Materials provided Start Marker
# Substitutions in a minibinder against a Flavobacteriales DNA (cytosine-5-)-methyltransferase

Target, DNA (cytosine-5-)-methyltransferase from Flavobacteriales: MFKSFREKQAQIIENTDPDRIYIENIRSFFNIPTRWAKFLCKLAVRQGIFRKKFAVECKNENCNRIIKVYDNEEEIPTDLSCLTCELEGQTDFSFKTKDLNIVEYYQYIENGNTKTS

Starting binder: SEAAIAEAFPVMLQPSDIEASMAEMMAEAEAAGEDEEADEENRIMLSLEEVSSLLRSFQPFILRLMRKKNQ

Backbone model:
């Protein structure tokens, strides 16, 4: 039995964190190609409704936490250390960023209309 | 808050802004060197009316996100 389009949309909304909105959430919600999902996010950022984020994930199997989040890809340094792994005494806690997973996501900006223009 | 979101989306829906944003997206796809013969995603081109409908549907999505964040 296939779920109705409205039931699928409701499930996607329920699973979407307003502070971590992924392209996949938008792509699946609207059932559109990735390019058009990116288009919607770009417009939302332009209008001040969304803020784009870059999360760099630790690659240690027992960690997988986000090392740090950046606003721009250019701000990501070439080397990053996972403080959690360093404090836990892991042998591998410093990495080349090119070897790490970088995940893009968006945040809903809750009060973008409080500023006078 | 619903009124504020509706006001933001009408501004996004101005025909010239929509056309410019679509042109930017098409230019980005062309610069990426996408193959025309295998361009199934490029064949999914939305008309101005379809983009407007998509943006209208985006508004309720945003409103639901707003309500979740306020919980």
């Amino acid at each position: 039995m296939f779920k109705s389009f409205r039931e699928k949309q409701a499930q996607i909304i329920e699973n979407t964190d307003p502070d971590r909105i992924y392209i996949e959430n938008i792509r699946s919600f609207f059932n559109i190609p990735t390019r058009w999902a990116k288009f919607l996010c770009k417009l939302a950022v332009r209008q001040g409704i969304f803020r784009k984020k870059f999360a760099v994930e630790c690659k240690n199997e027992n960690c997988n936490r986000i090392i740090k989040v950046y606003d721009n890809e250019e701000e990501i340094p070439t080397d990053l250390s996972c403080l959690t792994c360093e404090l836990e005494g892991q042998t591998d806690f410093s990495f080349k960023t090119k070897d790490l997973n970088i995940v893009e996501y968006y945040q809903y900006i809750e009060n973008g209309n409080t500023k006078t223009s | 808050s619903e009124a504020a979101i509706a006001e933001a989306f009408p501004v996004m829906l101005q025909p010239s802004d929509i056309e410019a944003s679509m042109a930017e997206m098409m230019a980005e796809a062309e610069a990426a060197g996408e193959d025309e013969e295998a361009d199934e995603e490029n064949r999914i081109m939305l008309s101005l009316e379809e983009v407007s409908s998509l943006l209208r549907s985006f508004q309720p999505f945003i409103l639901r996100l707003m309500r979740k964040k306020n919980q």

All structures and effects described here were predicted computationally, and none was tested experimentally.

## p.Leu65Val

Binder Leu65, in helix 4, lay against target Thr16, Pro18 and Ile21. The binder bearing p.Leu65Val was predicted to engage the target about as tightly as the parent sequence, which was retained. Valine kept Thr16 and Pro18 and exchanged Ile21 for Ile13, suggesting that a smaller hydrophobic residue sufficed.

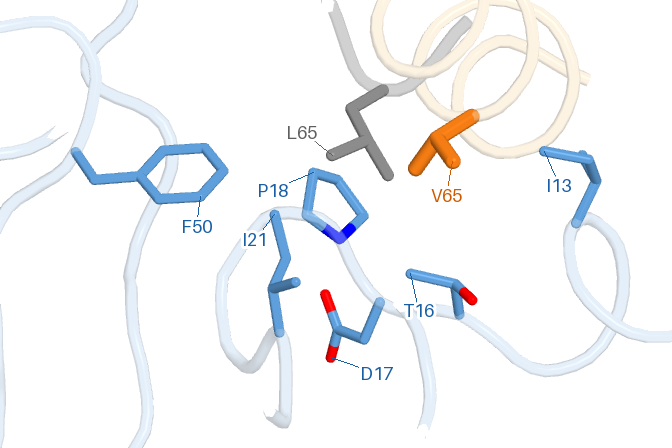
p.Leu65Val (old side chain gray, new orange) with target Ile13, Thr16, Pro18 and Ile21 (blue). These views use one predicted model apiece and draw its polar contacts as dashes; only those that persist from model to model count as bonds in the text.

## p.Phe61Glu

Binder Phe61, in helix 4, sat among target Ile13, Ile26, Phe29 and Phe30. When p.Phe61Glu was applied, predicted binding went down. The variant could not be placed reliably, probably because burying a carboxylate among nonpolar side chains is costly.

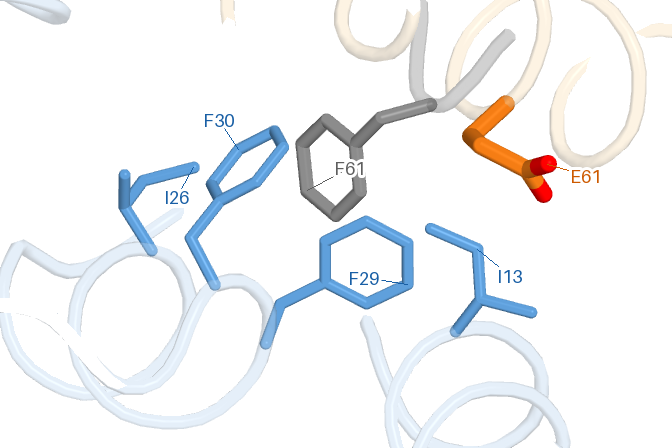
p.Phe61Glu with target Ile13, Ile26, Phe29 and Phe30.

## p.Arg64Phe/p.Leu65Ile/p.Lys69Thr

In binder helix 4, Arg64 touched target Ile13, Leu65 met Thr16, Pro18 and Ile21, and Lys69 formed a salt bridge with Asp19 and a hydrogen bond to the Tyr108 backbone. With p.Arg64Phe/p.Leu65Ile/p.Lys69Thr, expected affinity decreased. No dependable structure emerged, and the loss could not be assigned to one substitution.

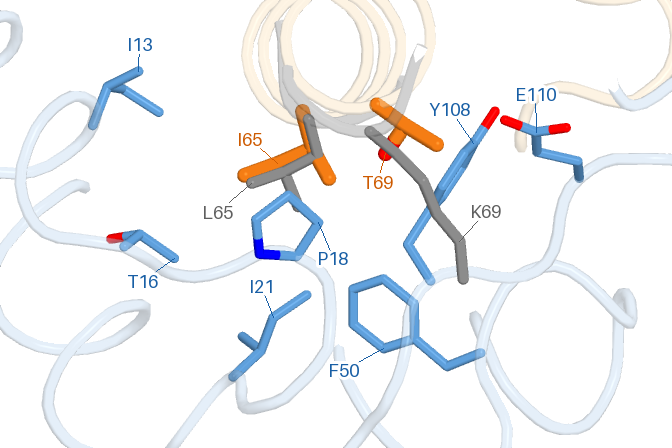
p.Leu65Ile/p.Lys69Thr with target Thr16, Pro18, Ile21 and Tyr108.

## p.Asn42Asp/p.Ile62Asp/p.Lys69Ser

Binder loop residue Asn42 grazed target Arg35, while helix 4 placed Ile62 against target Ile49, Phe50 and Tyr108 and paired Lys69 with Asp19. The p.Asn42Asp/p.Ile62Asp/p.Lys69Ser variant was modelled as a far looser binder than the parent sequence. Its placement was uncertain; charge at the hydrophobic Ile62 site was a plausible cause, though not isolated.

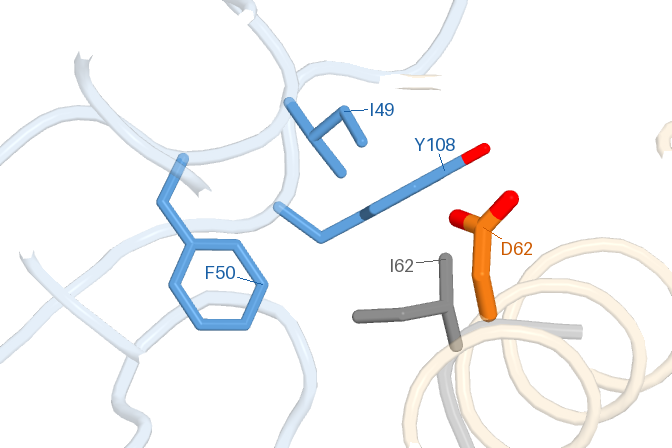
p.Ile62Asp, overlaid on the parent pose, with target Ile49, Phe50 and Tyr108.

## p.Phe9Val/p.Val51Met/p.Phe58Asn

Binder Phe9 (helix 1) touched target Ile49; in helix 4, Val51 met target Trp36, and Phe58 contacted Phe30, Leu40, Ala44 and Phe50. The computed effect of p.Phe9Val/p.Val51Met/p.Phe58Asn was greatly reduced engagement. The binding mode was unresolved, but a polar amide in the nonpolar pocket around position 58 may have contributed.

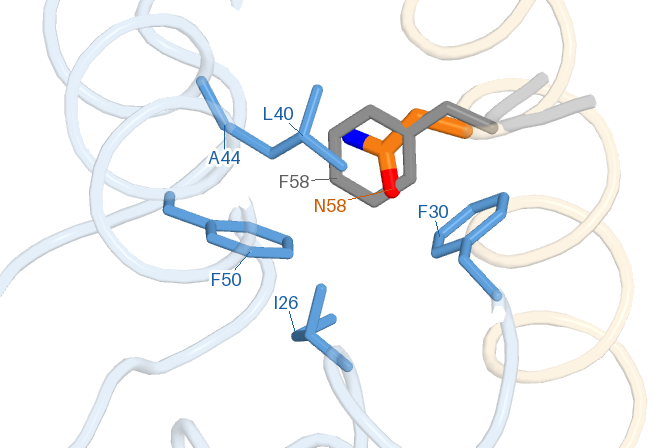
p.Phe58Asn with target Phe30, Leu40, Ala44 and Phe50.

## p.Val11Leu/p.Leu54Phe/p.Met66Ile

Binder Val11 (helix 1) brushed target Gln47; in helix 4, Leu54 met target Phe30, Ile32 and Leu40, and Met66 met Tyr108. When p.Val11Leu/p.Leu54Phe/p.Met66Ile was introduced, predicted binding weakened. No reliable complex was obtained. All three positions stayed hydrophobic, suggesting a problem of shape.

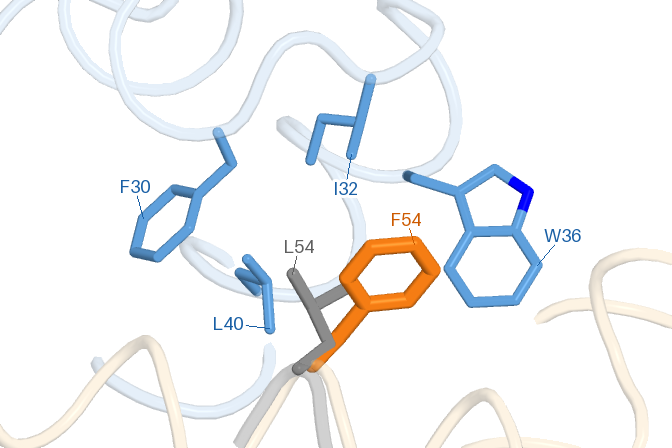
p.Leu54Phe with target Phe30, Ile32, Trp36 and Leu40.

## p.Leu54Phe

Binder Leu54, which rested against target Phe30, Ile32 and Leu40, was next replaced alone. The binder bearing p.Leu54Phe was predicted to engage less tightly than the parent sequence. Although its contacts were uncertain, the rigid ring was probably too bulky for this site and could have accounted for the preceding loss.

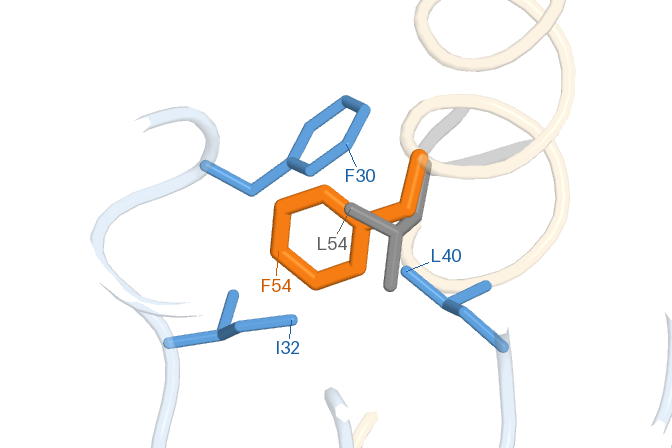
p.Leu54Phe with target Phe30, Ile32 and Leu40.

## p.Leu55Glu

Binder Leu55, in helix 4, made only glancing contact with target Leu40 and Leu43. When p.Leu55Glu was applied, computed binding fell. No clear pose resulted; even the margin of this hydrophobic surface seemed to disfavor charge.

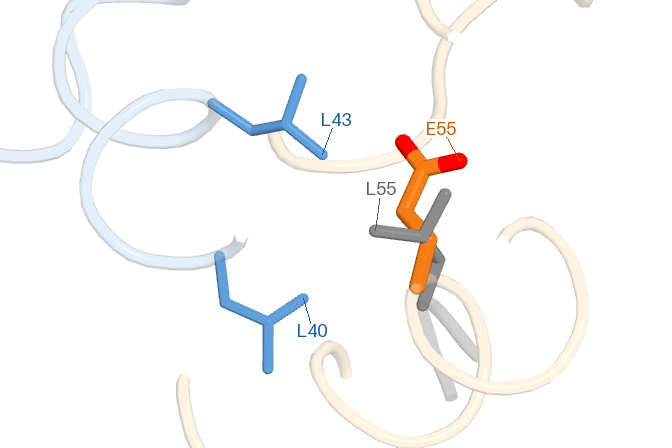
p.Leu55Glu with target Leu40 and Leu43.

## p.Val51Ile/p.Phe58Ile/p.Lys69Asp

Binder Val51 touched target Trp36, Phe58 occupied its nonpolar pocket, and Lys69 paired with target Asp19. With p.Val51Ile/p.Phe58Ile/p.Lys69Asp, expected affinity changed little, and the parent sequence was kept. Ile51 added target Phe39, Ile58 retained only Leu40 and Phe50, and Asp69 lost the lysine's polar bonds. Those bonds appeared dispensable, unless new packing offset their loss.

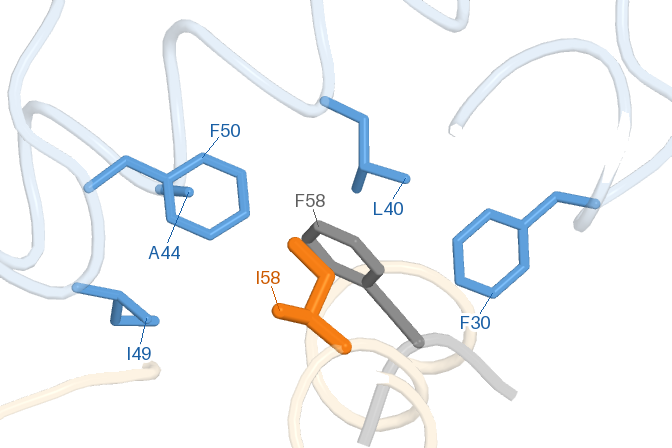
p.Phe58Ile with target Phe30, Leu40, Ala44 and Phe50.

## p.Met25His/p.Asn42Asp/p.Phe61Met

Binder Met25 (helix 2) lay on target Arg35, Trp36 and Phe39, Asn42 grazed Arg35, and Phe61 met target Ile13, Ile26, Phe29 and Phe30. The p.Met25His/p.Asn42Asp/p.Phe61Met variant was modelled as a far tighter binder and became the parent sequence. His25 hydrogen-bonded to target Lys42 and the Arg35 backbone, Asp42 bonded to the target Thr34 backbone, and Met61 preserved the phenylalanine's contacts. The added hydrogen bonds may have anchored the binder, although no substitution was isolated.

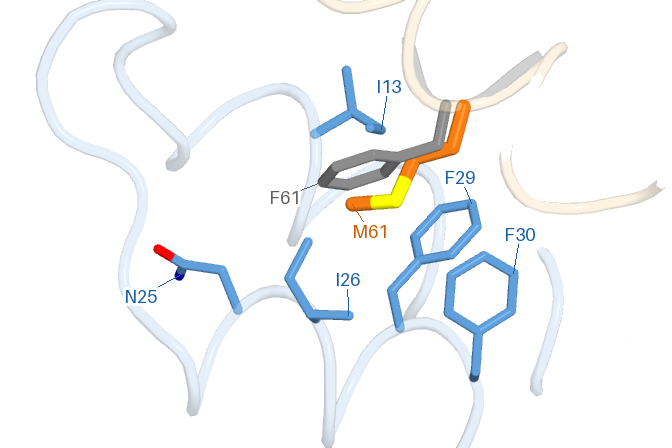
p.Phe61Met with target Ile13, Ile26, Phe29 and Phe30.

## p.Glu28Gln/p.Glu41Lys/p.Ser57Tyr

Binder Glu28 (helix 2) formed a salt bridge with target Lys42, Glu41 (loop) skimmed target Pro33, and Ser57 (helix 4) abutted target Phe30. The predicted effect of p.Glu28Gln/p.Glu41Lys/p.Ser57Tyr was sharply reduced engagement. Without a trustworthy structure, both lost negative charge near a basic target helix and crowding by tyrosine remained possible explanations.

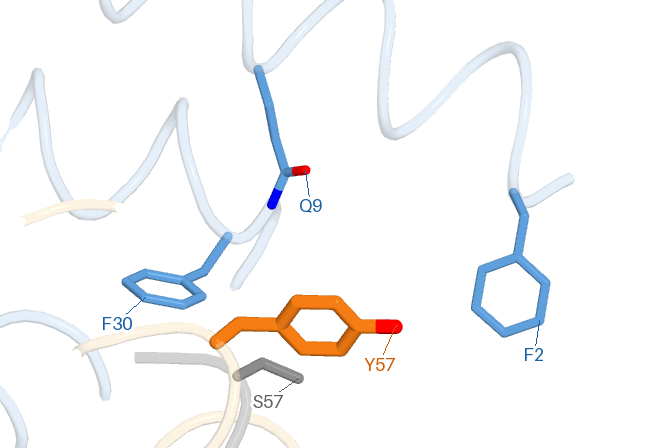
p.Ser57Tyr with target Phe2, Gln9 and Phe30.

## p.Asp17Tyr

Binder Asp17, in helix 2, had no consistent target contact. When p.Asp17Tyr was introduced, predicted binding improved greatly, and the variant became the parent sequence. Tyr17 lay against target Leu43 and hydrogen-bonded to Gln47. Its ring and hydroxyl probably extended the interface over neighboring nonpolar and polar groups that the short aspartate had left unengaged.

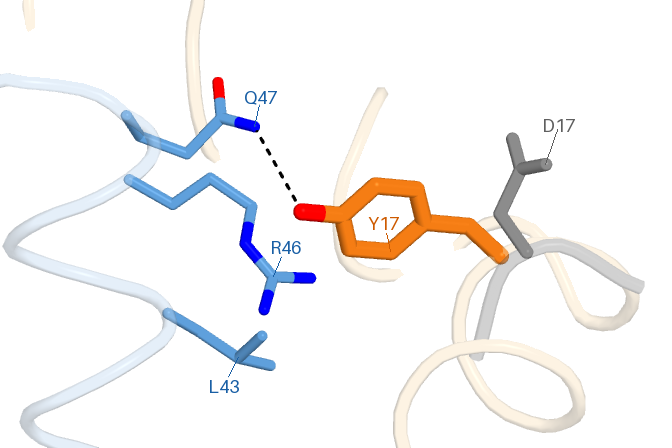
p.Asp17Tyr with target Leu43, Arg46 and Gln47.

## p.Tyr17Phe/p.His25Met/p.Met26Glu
Materials provided End Marker
• Work order
Pull out all lines from the listing that contain the string "cytosine".

• Solution for this task
# Substitutions in a minibinder against a Flavobacteriales DNA (cytosine-5-)-methyltransferase
Target, DNA (cytosine-5-)-methyltransferase from Flavobacteriales: MFKSFREKQAQIIENTDPDRIYIENIRSFFNIPTRWAKFLCKLAVRQGIFRKKFAVECKNENCNRIIKVYDNEEEIPTDLSCLTCELEGQTDFSFKTKDLNIVEYYQYIENGNTKTS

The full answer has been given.